ACTIVITY =
In the listing below, the lines starting with the line with "Trial 2 combines" and going on through the line with "F48Q, with the" are to be reproduced exactly, and only those.

INFORMATION =
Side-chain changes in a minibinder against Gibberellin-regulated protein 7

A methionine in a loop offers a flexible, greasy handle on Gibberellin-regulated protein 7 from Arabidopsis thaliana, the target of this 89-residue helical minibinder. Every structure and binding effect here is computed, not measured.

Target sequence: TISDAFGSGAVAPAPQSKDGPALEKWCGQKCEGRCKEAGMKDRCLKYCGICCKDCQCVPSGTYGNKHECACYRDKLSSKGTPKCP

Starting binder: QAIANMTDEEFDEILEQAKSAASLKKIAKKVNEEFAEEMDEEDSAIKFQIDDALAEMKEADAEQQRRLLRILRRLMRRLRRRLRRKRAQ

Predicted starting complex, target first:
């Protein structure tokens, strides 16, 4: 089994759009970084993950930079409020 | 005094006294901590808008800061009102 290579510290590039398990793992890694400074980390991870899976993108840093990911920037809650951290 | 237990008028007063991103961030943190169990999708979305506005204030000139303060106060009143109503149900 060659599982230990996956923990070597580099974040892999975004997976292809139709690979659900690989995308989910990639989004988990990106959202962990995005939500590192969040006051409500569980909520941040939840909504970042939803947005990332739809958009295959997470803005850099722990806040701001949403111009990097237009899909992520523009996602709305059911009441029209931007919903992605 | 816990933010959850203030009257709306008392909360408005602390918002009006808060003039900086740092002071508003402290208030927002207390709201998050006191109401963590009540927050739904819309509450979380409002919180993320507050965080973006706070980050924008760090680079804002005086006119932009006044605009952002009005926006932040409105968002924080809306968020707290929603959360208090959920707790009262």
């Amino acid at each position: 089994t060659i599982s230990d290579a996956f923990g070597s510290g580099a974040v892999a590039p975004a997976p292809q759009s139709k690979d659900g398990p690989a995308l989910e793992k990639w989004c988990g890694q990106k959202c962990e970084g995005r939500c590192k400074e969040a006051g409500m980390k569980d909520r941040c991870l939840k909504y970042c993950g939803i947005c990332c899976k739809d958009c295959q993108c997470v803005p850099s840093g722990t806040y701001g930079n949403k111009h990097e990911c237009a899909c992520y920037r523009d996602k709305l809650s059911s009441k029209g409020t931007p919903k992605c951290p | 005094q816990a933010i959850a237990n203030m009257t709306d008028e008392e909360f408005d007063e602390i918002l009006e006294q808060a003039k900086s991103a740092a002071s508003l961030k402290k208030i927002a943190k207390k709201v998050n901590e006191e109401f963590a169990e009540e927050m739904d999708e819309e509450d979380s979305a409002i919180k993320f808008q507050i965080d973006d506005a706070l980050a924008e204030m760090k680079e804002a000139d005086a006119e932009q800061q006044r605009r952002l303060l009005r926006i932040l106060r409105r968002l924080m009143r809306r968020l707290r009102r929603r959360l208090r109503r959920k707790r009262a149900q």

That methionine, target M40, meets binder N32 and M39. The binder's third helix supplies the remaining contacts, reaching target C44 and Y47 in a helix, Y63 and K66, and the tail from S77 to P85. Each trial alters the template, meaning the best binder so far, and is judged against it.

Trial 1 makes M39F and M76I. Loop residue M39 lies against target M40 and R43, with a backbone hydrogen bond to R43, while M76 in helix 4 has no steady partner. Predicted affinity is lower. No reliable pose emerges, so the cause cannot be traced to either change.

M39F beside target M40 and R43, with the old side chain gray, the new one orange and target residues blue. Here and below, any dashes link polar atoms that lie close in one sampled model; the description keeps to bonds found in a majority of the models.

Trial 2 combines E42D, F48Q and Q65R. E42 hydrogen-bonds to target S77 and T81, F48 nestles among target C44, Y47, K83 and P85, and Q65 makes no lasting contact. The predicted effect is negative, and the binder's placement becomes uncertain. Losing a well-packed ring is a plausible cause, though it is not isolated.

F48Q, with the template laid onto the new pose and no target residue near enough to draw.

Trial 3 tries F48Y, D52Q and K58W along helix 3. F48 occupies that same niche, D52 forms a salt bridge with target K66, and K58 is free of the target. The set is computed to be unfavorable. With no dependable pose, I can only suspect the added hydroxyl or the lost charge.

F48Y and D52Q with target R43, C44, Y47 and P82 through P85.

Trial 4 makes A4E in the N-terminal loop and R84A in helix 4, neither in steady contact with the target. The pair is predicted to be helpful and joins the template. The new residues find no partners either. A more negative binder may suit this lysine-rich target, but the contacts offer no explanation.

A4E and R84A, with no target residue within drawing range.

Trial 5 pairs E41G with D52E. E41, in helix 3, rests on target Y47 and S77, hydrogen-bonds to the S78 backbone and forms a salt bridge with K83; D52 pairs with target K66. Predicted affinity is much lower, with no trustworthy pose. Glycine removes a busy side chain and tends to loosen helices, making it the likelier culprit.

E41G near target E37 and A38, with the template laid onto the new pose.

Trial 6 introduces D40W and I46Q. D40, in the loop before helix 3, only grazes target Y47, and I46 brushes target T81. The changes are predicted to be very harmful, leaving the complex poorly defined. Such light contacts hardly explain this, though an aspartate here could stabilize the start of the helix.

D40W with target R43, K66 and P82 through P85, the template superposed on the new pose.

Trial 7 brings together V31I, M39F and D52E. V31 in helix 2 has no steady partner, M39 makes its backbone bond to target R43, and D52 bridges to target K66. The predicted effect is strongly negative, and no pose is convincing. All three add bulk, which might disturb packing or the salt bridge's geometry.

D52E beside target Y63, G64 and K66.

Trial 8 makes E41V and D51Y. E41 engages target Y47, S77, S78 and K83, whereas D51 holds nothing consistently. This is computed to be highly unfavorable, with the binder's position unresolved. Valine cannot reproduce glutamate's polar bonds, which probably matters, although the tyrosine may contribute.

RESPONSE AREA =
Trial 2 combines E42D, F48Q and Q65R. E42 hydrogen-bonds to target S77 and T81, F48 nestles among target C44, Y47, K83 and P85, and Q65 makes no lasting contact. The predicted effect is negative, and the binder's placement becomes uncertain. Losing a well-packed ring is a plausible cause, though it is not isolated.

F48Q, with the template laid onto the new pose and no target residue near enough to draw.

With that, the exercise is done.